I contend that the state government should have permitted
the referendum because democracy itself depends on a people’s
self-determination. In intimidating the vote, the state government inhibited a
result that could be taken as the people’s will. The respective sizes of the
political protests could not be taken as indicative; neither could
pronouncements by Catalan or state officials either way. Sergi Miquel, a
Catalan lawmaker, insisted that the turnout would have been much higher had the
police not acted violently against potential and actual voters, but we cannot
surmise how that turnout would have voted. He had an interest in portraying the
averted turnout as pro-secession, while the state’s prime minister had an
interest in portraying the Catalan people as pro-Spain. Only a fair and open
referendum could have revealed what the region’s people wanted, and democracy
itself prizes the will of the people even above a government’s political and
territorial interests.
That Spain is an E.U. state mitigated what was on the line
(i.e., the significance of secession), assuming that Catalan would be a state
too. Generally speaking, being part of the same federal system would mean that
Catalan and Spain would be part of the same political system and thus have some
laws and regulations in common. One of the prime benefits of federalism is that
such commonality coexists with differences that reflect different cultures and
self-identifications of peoples. People in Texas are both Texans and Americans.
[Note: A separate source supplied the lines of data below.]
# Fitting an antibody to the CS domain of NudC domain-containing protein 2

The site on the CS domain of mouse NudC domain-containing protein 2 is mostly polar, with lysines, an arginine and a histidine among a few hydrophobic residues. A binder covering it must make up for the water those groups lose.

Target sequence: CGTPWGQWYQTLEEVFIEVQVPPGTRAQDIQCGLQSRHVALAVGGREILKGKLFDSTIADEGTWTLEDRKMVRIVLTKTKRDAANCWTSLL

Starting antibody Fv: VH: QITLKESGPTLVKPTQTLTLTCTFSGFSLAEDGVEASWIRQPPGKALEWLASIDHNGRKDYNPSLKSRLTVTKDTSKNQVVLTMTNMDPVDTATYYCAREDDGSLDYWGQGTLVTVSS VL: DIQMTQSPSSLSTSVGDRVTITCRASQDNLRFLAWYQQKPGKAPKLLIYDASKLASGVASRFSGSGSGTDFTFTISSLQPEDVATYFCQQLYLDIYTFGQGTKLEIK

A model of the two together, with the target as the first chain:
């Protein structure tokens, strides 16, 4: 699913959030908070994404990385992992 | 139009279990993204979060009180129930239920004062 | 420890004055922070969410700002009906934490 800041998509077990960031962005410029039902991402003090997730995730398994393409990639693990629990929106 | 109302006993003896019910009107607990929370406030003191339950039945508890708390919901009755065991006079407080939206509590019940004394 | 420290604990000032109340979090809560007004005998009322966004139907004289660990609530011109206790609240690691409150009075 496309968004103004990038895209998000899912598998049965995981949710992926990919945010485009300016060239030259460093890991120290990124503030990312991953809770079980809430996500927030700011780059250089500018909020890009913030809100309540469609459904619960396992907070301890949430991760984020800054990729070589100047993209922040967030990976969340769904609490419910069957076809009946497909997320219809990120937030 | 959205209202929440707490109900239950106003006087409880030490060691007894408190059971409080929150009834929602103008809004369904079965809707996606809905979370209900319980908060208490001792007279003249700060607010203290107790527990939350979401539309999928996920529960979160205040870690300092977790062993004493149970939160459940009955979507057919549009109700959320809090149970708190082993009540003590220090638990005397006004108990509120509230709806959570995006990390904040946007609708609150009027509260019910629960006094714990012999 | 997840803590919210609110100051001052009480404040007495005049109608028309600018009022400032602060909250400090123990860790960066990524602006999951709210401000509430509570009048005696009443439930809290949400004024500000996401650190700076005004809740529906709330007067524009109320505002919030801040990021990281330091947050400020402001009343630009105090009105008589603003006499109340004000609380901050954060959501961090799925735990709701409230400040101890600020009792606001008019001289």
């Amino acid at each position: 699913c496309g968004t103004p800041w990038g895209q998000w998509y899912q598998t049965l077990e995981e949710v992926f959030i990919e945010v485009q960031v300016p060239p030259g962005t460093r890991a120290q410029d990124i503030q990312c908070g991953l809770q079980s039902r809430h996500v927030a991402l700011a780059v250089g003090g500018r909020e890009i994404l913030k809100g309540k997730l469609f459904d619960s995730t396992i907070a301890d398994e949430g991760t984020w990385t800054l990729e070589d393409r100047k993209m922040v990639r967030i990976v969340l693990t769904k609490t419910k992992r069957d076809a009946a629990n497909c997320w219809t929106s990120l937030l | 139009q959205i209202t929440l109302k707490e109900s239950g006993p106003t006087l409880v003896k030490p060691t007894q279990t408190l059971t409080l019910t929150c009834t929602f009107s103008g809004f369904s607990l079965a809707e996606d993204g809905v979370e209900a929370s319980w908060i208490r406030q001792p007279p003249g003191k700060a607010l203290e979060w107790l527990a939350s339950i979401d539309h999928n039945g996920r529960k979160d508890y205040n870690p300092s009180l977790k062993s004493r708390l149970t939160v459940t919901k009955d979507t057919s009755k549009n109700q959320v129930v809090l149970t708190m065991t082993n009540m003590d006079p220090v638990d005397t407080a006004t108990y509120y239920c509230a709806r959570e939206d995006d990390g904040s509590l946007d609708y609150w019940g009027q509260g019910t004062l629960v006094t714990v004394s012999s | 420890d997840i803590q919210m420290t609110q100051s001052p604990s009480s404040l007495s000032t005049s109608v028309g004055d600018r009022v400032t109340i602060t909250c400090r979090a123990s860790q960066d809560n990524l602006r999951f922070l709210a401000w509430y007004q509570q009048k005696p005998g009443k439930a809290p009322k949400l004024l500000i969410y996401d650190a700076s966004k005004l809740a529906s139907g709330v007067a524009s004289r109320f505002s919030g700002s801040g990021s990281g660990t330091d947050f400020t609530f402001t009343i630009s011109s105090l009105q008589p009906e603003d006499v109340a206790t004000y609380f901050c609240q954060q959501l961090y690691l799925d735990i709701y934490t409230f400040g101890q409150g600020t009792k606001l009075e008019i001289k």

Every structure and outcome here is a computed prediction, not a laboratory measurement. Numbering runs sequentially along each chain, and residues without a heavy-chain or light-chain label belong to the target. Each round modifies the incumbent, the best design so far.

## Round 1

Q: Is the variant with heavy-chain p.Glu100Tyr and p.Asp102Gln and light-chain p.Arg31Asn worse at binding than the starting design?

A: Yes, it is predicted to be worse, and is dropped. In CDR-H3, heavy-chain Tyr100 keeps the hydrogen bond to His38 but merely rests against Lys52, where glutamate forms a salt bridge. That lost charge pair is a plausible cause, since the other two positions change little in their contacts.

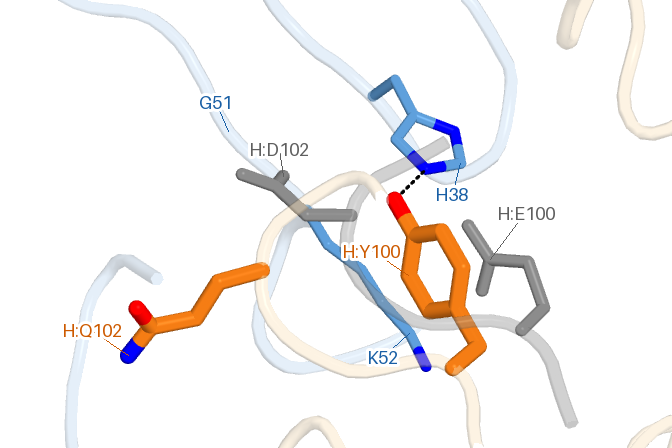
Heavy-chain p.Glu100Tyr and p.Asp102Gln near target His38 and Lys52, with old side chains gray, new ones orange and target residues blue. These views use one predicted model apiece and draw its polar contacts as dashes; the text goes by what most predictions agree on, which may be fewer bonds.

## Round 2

So too, Catalan people would be both Catalans and Europeans; Spaniards are of
course Europeans as well. In other words, both Catalans and Spaniards would be
E.U. citizens even if the region were to secede and become an E.U. state, and
this track would mitigate the significance of secession. It follows that the
state’s drastic efforts to violently curtail the referendum can be seen as
excessive, as well as being at the expense of democracy. It may be that
government officials generally are inclined to lose perspective and resort to
force because they can. I submit that force in a democracy should be a last
resort, especially when the use interferes with taking the measure of the will
of the people.
[1] Patrick
Kingsley and Jason Horowitz, “Amid
Catalan Crisis, Thousands Hold Rallies in Madrid and Barcelona,” The New York Times, October 7, 2017.